___ Listed entries

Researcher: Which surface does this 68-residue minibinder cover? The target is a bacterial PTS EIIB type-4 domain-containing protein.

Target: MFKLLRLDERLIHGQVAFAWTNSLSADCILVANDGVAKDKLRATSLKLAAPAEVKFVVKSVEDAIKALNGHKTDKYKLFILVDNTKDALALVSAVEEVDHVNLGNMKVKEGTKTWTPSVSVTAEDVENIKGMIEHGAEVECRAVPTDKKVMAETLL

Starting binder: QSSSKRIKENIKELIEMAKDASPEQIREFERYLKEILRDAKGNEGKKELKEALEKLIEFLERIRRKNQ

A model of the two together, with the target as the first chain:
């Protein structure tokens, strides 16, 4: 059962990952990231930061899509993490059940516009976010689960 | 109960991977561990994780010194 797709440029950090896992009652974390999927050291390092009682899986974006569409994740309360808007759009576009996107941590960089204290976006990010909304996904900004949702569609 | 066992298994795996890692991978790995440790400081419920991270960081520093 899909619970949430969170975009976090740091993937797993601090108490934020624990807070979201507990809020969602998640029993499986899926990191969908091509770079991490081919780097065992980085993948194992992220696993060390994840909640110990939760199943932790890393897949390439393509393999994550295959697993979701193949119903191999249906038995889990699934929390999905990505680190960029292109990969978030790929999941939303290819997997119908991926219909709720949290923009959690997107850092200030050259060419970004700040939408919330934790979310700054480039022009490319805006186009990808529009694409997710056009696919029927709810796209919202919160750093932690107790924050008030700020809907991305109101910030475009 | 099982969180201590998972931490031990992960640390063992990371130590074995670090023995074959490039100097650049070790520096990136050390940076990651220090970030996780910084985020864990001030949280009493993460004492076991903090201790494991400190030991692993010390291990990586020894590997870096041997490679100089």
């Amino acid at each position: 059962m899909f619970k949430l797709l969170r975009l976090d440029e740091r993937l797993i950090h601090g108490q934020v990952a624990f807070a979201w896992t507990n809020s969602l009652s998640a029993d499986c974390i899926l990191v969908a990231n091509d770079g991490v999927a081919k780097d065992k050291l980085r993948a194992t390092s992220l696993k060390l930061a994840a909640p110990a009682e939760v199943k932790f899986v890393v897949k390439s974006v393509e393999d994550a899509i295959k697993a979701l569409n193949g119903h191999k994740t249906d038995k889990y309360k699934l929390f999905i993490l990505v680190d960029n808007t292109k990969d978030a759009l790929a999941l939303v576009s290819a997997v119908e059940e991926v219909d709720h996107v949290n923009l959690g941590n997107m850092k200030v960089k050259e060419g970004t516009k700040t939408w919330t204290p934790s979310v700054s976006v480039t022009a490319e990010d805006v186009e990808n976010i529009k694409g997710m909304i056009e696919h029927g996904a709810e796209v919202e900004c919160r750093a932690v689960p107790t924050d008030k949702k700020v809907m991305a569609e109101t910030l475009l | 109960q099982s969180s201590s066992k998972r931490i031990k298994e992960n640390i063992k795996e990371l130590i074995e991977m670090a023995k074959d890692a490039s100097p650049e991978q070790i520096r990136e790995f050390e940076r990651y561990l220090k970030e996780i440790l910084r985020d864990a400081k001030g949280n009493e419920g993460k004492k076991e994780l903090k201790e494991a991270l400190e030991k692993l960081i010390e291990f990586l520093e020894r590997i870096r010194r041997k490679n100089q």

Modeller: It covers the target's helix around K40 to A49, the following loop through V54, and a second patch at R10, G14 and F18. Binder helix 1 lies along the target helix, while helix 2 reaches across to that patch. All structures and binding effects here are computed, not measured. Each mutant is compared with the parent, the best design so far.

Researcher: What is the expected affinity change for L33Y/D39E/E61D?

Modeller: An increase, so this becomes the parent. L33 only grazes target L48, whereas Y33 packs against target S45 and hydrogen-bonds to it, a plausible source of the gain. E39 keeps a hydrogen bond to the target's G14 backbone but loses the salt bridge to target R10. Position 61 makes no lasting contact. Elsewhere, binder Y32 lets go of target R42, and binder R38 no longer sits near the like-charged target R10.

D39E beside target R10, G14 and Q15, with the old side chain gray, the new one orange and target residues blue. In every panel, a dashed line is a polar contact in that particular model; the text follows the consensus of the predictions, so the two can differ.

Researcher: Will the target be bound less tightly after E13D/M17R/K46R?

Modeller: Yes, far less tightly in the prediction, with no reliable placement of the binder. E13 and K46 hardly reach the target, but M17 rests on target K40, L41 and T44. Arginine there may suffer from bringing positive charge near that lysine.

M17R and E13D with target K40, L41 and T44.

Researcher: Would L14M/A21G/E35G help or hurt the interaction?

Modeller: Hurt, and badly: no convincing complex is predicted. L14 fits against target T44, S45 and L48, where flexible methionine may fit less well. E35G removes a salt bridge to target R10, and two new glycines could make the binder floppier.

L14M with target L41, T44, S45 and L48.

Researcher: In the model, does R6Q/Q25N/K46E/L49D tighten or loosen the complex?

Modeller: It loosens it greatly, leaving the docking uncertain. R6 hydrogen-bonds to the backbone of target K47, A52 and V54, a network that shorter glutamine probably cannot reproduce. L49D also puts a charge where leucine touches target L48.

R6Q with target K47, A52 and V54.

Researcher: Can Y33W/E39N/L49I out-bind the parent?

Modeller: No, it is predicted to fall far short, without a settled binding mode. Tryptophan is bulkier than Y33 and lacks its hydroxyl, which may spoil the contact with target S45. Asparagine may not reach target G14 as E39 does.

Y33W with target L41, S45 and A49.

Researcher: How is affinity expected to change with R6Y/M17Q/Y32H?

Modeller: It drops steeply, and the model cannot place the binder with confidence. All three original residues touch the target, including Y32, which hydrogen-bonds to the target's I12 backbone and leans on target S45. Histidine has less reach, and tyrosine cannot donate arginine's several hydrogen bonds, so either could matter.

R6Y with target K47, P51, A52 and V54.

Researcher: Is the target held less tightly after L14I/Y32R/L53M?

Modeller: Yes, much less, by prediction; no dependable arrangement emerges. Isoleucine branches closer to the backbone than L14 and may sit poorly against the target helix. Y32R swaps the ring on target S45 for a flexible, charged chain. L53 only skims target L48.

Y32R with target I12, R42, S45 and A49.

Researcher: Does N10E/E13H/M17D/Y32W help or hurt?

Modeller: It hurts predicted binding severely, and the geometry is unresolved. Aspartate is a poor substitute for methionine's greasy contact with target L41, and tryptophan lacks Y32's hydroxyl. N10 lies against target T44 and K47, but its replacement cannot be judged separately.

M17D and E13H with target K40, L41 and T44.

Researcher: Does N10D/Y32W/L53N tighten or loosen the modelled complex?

______
___ Listed entries

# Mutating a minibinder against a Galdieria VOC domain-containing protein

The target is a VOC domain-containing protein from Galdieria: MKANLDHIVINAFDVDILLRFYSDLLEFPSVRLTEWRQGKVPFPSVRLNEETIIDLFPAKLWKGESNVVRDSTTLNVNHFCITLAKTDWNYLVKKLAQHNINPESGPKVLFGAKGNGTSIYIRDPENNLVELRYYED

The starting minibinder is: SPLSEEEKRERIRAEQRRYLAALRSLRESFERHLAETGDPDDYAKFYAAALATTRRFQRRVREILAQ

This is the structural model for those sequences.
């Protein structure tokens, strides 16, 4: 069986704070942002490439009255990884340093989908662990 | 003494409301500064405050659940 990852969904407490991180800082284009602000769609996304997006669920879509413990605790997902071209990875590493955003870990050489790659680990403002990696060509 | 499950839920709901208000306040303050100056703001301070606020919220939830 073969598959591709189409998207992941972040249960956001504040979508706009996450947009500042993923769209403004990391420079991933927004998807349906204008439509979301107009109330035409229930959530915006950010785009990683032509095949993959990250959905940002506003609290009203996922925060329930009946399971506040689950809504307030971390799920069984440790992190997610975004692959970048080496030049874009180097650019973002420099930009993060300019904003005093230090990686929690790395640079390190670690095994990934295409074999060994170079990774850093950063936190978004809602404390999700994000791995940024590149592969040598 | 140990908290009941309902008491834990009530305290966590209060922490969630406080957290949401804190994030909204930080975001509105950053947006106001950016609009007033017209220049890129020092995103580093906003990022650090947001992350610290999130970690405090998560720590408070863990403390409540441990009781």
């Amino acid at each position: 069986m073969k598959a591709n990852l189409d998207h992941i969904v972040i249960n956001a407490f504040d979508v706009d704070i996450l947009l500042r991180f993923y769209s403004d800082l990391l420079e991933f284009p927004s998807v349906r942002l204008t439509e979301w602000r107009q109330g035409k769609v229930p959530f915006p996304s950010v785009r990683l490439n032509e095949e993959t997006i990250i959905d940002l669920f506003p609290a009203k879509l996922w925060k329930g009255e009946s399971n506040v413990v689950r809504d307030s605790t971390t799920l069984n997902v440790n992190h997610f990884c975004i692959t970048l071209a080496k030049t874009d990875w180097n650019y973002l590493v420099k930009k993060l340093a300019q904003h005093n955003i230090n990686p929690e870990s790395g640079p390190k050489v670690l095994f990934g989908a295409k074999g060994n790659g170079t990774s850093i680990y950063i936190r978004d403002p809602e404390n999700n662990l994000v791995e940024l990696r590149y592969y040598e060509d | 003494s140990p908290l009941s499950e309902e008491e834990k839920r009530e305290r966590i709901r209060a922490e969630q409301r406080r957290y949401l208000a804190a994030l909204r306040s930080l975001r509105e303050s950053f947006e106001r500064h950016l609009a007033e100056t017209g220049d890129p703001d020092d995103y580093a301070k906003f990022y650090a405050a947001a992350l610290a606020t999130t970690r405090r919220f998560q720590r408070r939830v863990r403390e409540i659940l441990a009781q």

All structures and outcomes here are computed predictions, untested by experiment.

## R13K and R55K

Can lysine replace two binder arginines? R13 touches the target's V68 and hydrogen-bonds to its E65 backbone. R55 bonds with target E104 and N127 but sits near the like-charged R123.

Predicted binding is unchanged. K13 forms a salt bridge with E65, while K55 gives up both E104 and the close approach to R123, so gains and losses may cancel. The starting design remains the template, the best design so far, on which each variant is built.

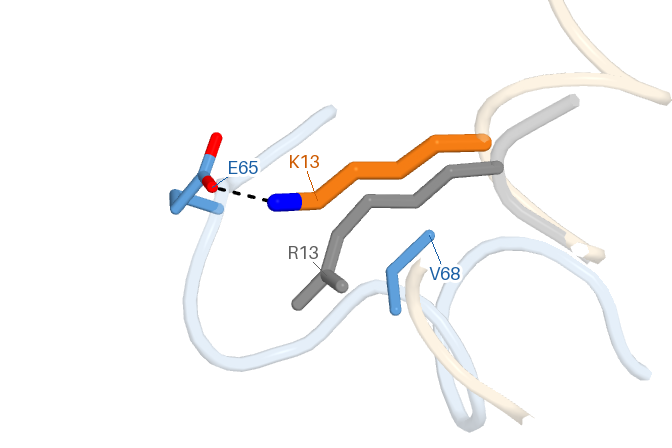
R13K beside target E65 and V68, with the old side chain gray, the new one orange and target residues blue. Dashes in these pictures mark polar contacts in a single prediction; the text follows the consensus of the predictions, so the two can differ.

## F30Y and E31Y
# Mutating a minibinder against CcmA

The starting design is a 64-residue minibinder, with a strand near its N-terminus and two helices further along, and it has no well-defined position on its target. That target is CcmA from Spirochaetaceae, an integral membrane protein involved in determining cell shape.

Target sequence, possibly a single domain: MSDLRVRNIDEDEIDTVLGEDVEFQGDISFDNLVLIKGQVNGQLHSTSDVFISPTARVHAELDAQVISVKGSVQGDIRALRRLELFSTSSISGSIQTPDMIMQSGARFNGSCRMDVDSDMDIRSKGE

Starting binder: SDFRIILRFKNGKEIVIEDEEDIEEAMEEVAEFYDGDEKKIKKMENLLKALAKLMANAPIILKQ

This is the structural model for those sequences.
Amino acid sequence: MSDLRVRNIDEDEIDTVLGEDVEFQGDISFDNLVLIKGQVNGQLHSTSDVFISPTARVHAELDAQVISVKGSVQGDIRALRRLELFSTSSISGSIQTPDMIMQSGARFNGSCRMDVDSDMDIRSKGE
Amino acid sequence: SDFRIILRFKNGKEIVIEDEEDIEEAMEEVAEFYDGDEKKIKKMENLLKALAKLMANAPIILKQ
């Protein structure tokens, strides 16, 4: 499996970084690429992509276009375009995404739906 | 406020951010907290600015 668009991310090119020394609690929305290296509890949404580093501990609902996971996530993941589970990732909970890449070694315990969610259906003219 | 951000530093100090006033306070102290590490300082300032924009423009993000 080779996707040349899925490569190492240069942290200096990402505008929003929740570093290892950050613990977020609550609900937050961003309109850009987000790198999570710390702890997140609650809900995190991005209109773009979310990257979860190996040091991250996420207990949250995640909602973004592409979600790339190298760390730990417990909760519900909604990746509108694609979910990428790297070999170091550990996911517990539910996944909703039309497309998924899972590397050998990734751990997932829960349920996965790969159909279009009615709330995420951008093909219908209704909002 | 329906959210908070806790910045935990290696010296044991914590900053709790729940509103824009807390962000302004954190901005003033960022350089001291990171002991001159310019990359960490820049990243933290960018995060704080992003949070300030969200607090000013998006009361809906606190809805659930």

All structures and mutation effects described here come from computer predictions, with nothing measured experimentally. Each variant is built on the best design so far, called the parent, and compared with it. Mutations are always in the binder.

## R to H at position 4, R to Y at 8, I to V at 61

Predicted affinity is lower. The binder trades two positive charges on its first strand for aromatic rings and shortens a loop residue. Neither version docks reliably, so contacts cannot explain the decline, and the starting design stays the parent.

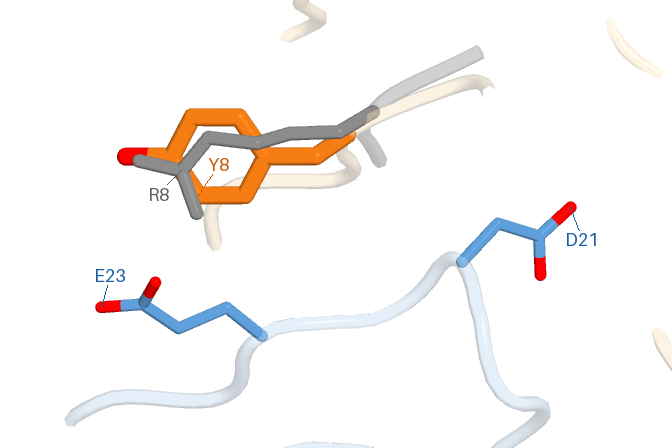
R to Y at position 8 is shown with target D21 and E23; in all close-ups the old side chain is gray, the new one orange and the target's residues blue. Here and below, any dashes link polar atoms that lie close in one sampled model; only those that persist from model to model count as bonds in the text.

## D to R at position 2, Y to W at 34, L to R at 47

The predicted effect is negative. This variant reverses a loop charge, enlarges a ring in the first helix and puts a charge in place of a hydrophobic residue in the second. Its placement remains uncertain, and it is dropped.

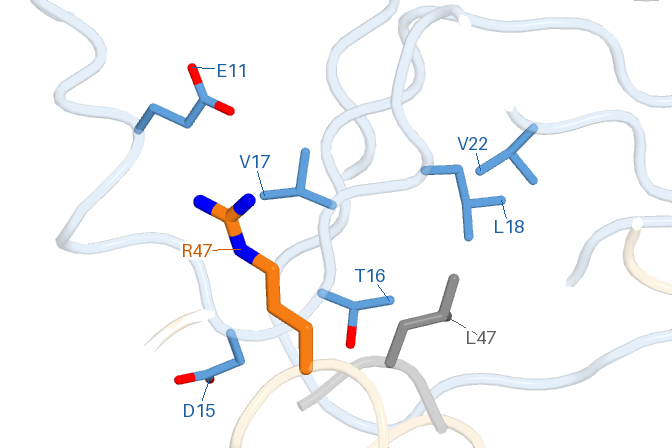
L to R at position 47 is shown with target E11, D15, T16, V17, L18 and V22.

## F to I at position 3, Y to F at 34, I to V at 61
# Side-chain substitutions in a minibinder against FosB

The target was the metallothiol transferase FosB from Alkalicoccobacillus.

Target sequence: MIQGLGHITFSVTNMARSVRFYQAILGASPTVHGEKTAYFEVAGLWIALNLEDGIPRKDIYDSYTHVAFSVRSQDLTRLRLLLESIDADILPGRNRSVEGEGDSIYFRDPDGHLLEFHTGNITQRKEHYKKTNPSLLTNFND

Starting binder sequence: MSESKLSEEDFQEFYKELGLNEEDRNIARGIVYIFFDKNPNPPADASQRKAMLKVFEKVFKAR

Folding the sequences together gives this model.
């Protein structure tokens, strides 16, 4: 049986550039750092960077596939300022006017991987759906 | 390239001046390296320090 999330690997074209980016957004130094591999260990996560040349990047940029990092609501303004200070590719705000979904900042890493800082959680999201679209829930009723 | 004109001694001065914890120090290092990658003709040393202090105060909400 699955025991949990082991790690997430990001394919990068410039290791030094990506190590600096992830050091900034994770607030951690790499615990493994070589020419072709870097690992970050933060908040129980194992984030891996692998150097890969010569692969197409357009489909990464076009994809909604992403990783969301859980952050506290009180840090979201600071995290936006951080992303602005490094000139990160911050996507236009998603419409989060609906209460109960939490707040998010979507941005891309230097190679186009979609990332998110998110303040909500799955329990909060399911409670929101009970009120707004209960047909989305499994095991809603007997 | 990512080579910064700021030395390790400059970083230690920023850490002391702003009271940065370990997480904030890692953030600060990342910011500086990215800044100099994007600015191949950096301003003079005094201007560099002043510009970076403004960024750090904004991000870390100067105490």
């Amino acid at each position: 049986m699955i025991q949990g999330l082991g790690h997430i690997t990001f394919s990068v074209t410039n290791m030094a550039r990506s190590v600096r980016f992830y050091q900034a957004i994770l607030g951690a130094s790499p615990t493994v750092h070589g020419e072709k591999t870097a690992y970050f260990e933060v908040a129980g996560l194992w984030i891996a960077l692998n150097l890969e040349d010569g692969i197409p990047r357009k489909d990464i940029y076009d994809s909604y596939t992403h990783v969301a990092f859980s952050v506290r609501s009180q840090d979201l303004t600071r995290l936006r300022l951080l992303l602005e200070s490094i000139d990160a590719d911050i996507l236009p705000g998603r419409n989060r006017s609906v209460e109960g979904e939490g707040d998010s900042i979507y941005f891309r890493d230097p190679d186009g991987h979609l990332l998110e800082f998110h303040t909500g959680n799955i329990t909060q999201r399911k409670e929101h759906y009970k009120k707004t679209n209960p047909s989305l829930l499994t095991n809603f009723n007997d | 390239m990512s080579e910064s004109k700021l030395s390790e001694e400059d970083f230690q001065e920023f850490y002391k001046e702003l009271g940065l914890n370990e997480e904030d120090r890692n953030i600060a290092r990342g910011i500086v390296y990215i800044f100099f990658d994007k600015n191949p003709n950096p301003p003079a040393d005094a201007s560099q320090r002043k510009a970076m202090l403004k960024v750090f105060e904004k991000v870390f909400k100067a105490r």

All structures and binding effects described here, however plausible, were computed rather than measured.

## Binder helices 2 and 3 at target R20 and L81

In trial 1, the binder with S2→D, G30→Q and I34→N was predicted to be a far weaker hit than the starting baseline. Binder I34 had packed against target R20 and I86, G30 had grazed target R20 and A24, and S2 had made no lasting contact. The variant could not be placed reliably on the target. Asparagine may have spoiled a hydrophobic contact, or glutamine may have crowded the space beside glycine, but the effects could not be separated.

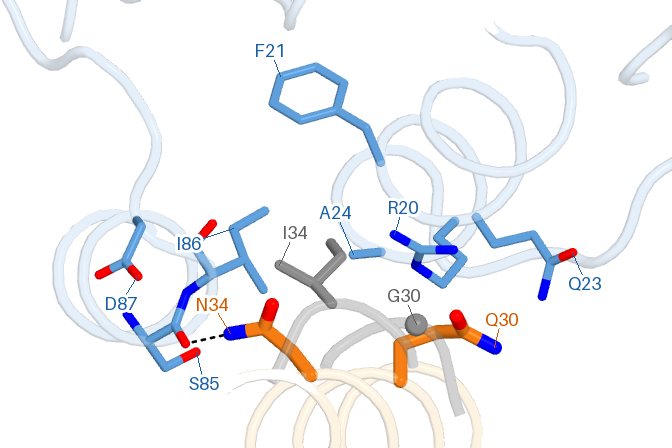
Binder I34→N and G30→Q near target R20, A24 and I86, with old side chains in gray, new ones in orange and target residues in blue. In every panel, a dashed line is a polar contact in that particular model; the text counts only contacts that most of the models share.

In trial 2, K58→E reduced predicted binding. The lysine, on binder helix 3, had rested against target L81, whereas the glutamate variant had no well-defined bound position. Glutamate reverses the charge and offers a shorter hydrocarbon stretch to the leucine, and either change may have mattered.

______

Exercise aim >>
Above are the lines; repeat exactly the ones from the line containing "Researcher: Would L14M/A21G/E35G" down to the line containing "Researcher: Is the", both inclusive.

Solved problem >>
Researcher: Would L14M/A21G/E35G help or hurt the interaction?

Modeller: Hurt, and badly: no convincing complex is predicted. L14 fits against target T44, S45 and L48, where flexible methionine may fit less well. E35G removes a salt bridge to target R10, and two new glycines could make the binder floppier.

L14M with target L41, T44, S45 and L48.

Researcher: In the model, does R6Q/Q25N/K46E/L49D tighten or loosen the complex?

Modeller: It loosens it greatly, leaving the docking uncertain. R6 hydrogen-bonds to the backbone of target K47, A52 and V54, a network that shorter glutamine probably cannot reproduce. L49D also puts a charge where leucine touches target L48.

R6Q with target K47, A52 and V54.

Researcher: Can Y33W/E39N/L49I out-bind the parent?

Modeller: No, it is predicted to fall far short, without a settled binding mode. Tryptophan is bulkier than Y33 and lacks its hydroxyl, which may spoil the contact with target S45. Asparagine may not reach target G14 as E39 does.

Y33W with target L41, S45 and A49.

Researcher: How is affinity expected to change with R6Y/M17Q/Y32H?

Modeller: It drops steeply, and the model cannot place the binder with confidence. All three original residues touch the target, including Y32, which hydrogen-bonds to the target's I12 backbone and leans on target S45. Histidine has less reach, and tyrosine cannot donate arginine's several hydrogen bonds, so either could matter.

R6Y with target K47, P51, A52 and V54.

Researcher: Is the target held less tightly after L14I/Y32R/L53M?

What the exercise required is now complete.